Look through the listing below for the line with "Q: Binder N35" and the line with "A: Predicted affinity decreases.". Copy both, along with every line between them, exactly and with no pictures.

(Data under study begins)

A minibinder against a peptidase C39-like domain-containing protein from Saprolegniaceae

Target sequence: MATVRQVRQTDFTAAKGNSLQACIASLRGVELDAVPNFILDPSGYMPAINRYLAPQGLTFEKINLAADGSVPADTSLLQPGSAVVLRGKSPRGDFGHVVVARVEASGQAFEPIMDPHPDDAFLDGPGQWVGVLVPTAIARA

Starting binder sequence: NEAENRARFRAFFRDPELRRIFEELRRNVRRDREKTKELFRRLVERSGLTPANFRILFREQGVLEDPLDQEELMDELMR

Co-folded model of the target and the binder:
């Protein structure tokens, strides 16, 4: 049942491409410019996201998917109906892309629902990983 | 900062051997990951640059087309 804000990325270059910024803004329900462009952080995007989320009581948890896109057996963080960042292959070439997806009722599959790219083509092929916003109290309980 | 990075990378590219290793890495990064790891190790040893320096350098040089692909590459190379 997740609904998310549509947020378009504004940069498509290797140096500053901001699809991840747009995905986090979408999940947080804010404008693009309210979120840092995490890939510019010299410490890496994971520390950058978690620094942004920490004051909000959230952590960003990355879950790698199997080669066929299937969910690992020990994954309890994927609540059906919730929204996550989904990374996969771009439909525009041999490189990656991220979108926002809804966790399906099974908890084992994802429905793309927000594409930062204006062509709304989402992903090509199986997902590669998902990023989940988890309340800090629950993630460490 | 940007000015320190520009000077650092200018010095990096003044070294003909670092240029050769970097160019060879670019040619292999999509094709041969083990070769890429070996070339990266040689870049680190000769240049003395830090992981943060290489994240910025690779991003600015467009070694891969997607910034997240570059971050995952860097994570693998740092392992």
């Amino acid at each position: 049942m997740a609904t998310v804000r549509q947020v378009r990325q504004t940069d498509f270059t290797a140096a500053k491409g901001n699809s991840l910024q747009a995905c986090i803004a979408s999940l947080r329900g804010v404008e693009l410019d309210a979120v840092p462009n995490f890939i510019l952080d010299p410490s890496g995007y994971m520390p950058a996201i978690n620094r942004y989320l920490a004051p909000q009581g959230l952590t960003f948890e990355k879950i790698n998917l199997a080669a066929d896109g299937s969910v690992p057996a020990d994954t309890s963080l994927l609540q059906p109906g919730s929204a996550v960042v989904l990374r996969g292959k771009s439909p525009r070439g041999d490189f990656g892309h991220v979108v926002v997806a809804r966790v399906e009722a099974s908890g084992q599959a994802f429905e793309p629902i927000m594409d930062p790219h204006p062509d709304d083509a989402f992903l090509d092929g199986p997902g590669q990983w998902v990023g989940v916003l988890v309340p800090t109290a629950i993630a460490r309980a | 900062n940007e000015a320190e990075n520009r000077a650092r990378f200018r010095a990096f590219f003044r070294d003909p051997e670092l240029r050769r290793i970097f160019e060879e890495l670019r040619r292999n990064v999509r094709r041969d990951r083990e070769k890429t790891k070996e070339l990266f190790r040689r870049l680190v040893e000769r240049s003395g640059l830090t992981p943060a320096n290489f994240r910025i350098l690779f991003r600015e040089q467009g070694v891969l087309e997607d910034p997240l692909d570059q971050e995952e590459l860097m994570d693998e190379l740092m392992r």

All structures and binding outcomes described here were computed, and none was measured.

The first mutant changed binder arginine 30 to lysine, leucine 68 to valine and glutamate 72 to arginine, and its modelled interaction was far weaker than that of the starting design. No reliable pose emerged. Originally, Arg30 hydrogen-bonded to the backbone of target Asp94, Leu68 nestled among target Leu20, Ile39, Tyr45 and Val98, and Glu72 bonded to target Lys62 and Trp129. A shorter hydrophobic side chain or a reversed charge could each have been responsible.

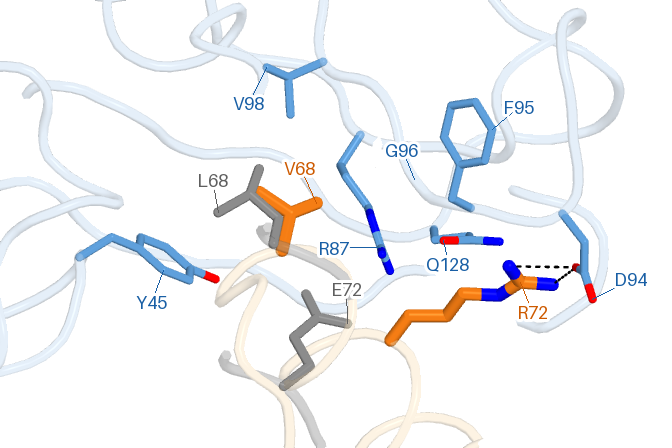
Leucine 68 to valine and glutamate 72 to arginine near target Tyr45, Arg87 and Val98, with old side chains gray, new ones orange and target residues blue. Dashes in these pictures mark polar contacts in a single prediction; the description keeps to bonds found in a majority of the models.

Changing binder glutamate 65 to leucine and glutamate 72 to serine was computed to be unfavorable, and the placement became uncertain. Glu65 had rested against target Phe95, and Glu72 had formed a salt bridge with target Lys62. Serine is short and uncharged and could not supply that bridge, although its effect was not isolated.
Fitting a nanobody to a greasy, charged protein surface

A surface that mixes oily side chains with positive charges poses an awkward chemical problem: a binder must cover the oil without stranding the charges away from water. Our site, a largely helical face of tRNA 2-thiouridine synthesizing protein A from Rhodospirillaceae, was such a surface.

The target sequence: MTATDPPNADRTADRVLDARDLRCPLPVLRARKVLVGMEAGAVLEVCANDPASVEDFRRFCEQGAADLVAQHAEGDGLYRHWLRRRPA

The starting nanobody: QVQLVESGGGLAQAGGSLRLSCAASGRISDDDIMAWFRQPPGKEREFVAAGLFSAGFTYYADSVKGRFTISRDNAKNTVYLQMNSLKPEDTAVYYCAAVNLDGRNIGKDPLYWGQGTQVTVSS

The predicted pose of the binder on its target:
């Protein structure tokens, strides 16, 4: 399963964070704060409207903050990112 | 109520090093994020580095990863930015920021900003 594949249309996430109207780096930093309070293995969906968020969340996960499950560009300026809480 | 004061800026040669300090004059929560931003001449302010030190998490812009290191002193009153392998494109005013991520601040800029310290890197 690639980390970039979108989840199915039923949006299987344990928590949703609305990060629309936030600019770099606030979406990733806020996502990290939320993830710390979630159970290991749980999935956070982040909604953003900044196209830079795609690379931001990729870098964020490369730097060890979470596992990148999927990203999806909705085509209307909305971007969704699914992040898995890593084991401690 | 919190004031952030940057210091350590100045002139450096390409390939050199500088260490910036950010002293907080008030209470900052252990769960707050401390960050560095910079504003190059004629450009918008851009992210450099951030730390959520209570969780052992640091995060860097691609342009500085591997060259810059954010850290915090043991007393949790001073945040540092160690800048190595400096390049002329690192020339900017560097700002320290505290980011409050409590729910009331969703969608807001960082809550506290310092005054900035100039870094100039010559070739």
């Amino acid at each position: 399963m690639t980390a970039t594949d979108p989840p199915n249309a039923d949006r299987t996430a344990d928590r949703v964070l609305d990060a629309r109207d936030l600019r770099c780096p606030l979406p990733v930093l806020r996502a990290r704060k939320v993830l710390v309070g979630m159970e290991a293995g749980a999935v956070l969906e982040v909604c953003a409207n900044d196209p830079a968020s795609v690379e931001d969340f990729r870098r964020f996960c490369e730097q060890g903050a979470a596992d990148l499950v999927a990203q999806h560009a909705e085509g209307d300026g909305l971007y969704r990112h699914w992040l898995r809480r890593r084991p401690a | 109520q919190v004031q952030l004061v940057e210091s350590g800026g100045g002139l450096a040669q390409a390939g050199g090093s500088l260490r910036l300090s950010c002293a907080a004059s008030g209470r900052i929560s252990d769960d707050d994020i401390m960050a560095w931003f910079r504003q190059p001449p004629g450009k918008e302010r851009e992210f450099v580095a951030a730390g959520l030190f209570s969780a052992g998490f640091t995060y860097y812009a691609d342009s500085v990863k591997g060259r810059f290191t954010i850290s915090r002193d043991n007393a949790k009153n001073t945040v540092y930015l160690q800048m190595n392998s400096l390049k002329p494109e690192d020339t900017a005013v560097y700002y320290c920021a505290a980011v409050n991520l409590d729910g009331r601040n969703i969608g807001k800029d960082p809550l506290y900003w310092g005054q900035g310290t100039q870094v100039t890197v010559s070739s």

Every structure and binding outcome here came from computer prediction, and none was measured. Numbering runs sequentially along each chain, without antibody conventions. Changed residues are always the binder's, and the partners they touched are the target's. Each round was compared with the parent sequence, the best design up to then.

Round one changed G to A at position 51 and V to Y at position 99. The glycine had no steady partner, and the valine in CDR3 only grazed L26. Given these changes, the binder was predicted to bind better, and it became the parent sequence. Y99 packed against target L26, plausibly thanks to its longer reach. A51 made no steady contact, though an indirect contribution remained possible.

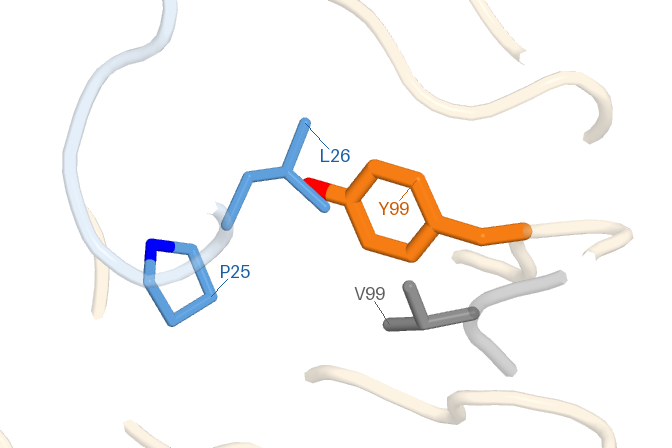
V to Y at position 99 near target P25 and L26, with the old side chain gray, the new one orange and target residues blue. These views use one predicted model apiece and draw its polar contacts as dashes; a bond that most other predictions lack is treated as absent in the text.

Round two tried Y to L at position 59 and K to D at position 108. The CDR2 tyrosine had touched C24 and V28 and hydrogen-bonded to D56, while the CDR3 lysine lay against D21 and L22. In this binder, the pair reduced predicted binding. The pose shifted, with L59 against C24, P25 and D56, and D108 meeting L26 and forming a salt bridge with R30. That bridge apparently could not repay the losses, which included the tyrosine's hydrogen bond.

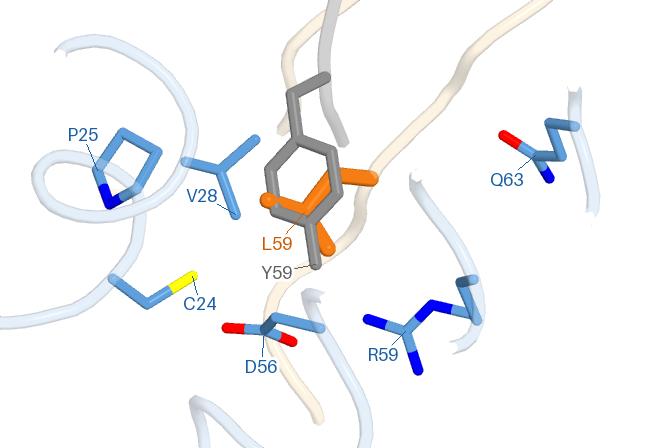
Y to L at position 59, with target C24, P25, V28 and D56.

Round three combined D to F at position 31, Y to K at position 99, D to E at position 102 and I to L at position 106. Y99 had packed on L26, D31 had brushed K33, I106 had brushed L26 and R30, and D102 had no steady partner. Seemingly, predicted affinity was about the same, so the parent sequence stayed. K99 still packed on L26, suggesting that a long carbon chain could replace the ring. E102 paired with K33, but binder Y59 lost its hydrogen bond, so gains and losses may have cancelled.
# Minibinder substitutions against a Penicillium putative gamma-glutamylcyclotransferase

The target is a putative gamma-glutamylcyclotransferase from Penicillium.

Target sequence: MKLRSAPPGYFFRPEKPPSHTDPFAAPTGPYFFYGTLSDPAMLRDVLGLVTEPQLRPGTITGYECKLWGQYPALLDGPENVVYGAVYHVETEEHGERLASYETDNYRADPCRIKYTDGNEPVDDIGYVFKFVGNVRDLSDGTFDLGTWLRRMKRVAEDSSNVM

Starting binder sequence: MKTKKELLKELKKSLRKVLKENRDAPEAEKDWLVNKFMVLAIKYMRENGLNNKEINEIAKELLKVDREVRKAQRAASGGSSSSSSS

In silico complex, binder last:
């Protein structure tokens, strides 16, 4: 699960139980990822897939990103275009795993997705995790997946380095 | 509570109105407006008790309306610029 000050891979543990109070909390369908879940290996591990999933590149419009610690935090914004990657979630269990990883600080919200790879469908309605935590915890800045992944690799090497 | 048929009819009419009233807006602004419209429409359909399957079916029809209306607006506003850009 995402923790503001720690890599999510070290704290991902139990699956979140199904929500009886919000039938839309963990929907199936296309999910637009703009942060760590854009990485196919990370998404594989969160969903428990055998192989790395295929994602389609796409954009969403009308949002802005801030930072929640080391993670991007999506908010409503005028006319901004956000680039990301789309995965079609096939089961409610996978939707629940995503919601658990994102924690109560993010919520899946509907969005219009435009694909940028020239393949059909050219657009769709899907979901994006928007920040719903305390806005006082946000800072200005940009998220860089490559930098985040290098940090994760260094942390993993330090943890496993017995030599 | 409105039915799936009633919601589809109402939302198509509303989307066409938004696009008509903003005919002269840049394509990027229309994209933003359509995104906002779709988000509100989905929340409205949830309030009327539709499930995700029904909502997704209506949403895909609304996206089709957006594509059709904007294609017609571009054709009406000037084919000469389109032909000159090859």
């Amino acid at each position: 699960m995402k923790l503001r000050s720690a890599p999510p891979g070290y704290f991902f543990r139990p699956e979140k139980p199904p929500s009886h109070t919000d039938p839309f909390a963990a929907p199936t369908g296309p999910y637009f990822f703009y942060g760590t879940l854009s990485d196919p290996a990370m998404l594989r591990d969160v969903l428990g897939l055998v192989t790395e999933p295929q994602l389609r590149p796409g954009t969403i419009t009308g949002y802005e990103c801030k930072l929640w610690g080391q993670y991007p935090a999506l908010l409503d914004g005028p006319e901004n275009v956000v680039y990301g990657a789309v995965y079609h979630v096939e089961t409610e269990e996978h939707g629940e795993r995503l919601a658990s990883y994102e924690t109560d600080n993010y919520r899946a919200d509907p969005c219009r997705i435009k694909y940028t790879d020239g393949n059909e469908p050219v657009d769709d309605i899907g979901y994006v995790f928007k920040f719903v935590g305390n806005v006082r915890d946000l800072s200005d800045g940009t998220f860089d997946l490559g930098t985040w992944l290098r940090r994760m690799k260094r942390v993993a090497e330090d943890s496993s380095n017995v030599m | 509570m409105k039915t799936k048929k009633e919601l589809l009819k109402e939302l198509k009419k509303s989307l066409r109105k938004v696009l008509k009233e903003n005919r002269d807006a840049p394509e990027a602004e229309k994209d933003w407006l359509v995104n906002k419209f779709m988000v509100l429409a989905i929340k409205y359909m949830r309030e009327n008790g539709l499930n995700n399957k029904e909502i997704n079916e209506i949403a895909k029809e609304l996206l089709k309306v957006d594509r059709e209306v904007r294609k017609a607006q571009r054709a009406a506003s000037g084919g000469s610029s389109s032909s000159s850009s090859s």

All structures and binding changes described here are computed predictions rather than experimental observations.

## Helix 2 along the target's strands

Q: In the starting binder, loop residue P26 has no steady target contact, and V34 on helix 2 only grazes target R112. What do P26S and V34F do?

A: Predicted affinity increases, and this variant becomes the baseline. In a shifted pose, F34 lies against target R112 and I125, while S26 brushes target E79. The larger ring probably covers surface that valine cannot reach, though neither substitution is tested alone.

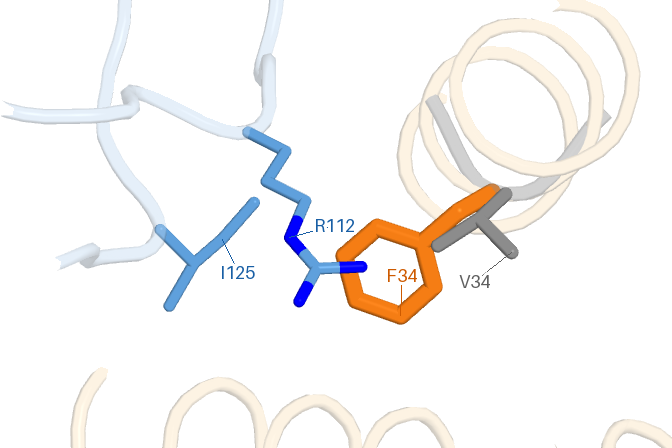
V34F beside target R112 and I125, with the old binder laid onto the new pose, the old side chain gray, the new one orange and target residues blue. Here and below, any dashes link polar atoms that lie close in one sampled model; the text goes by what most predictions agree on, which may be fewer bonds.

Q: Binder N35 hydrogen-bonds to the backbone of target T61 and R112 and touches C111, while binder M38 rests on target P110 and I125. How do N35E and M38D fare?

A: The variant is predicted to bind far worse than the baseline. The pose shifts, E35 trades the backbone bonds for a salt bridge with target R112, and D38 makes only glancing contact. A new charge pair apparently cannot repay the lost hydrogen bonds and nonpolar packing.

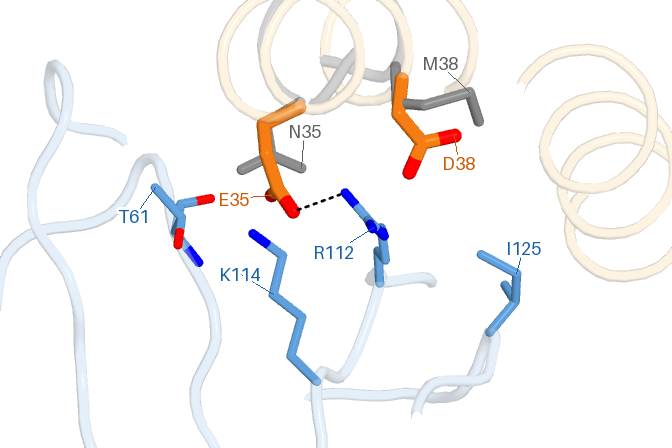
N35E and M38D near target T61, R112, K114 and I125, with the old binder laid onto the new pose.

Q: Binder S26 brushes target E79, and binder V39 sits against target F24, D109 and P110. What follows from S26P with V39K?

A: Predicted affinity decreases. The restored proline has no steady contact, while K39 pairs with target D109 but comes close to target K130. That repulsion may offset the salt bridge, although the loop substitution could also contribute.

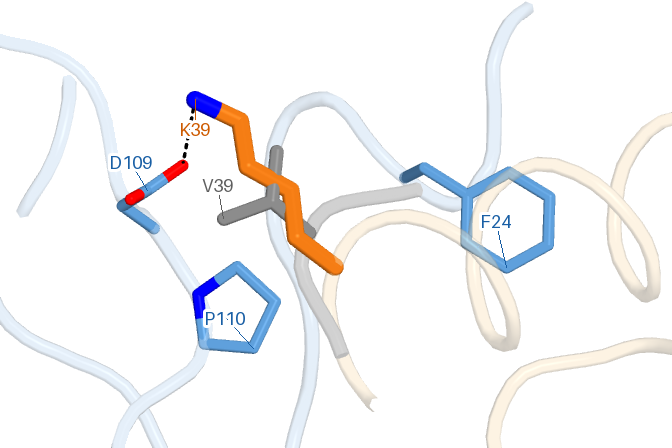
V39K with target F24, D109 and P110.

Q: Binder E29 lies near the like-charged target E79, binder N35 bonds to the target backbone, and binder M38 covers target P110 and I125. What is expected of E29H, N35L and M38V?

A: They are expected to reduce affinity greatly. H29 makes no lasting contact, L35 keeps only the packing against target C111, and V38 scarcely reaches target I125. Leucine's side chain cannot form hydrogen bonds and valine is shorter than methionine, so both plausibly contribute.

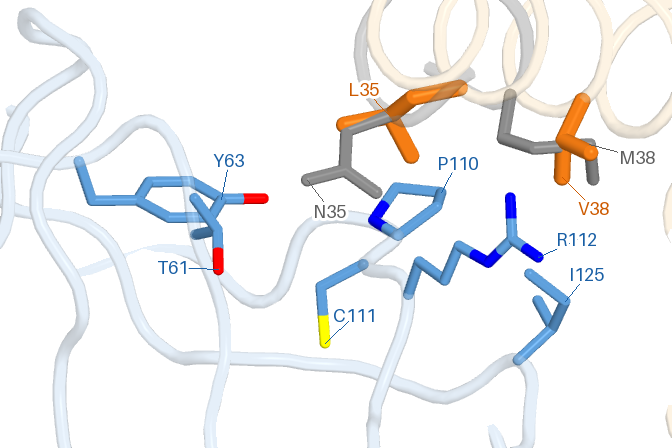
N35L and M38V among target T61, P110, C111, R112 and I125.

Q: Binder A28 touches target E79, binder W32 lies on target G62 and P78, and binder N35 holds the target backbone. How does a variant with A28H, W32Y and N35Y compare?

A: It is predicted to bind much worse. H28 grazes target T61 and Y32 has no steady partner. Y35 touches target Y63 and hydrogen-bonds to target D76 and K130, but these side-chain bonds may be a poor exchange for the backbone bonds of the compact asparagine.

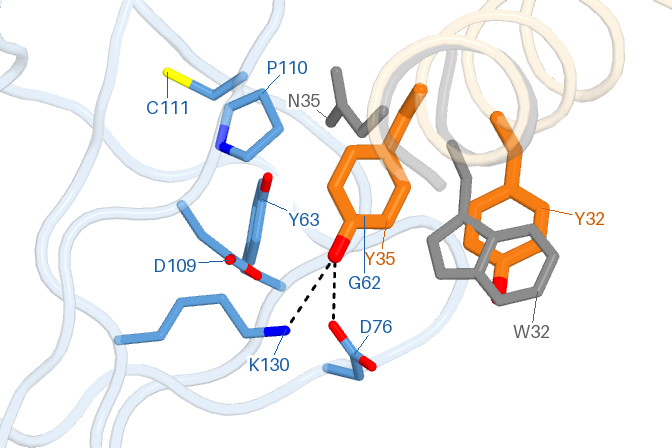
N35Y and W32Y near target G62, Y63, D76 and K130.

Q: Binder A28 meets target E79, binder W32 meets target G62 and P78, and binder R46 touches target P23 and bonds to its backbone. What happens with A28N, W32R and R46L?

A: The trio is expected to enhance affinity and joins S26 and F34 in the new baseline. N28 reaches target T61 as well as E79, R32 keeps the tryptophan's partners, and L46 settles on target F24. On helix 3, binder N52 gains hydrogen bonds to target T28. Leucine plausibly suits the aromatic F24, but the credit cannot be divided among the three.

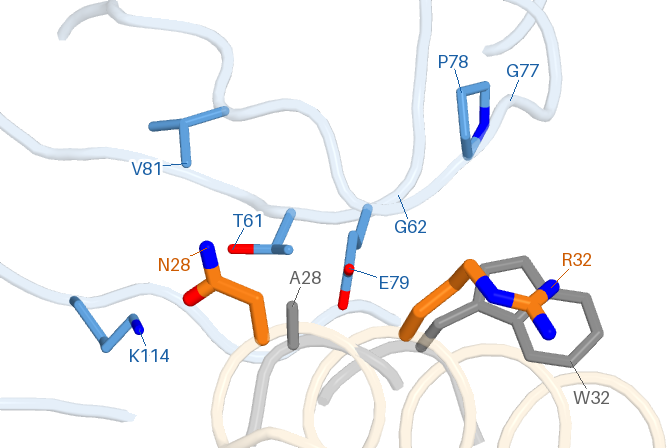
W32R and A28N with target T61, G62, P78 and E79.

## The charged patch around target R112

(Data under study ends)

» Answer area:
Q: Binder N35 hydrogen-bonds to the backbone of target T61 and R112 and touches C111, while binder M38 rests on target P110 and I125. How do N35E and M38D fare?

A: The variant is predicted to bind far worse than the baseline. The pose shifts, E35 trades the backbone bonds for a salt bridge with target R112, and D38 makes only glancing contact. A new charge pair apparently cannot repay the lost hydrogen bonds and nonpolar packing.

N35E and M38D near target T61, R112, K114 and I125, with the old binder laid onto the new pose.

Q: Binder S26 brushes target E79, and binder V39 sits against target F24, D109 and P110. What follows from S26P with V39K?

A: Predicted affinity decreases. The restored proline has no steady contact, while K39 pairs with target D109 but comes close to target K130. That repulsion may offset the salt bridge, although the loop substitution could also contribute.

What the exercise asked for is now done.